YOUR ASSIGNMENT
Using the data below, output the first line and every line after it up to and including the line containing "Predicted starting complex, target", exactly as written and with nothing added.

Content starts

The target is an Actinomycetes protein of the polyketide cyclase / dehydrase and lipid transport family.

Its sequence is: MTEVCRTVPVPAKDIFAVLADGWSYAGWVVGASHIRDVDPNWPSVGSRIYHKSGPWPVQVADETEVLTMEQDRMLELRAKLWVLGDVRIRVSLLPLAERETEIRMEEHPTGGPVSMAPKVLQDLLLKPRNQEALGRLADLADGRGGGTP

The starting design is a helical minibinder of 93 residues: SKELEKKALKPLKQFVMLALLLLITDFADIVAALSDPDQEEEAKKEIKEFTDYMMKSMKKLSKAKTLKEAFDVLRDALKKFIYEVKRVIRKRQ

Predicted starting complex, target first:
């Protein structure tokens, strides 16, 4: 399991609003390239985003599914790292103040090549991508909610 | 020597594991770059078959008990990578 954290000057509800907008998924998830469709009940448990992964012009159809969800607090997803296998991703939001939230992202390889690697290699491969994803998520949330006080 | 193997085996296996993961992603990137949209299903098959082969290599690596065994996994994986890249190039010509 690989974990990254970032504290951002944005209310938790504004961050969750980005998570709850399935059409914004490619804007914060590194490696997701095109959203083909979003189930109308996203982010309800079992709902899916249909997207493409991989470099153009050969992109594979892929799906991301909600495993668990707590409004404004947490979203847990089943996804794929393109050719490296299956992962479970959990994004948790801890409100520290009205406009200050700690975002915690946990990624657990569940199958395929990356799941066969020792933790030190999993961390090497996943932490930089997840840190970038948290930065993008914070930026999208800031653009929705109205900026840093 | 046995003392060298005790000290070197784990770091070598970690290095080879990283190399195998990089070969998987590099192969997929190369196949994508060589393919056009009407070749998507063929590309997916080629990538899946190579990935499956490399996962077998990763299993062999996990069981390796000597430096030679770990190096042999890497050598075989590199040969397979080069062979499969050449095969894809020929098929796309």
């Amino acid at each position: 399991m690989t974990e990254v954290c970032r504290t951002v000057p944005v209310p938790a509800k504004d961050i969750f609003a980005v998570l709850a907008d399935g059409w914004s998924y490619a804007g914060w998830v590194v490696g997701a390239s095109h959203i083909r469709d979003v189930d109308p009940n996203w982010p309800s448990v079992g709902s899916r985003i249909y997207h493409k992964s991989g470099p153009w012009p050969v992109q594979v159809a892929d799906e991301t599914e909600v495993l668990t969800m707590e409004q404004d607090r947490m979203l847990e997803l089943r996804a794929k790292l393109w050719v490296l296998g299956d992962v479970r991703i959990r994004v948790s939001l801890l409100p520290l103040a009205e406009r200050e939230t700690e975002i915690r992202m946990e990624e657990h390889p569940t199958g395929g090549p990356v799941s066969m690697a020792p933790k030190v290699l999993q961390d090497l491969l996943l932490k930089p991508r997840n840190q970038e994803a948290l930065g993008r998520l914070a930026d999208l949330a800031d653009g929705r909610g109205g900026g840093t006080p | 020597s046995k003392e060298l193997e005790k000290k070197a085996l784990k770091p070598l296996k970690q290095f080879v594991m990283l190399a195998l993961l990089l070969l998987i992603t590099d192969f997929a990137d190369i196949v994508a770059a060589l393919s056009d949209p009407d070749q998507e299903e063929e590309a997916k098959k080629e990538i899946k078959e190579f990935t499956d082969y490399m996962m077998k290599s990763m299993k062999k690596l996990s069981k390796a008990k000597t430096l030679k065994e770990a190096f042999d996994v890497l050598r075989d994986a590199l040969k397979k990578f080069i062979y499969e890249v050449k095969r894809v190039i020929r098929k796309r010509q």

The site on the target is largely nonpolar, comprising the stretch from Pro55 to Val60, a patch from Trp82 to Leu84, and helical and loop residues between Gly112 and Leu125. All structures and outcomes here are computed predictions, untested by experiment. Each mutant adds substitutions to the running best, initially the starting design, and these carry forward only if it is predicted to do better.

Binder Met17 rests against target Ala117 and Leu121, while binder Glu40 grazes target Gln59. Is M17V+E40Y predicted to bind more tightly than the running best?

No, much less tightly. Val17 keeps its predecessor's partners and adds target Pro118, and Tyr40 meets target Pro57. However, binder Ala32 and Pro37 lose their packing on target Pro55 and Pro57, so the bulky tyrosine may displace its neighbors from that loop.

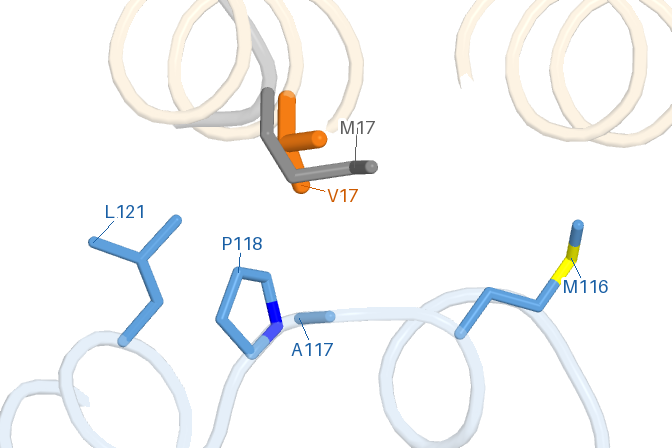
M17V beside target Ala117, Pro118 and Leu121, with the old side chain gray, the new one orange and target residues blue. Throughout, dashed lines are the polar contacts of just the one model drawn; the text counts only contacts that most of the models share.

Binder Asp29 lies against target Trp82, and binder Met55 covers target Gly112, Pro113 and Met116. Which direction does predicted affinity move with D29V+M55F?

Content ends

WRITTEN RESPONSE
The target is an Actinomycetes protein of the polyketide cyclase / dehydrase and lipid transport family.

Its sequence is: MTEVCRTVPVPAKDIFAVLADGWSYAGWVVGASHIRDVDPNWPSVGSRIYHKSGPWPVQVADETEVLTMEQDRMLELRAKLWVLGDVRIRVSLLPLAERETEIRMEEHPTGGPVSMAPKVLQDLLLKPRNQEALGRLADLADGRGGGTP

The starting design is a helical minibinder of 93 residues: SKELEKKALKPLKQFVMLALLLLITDFADIVAALSDPDQEEEAKKEIKEFTDYMMKSMKKLSKAKTLKEAFDVLRDALKKFIYEVKRVIRKRQ

Predicted starting complex, target first:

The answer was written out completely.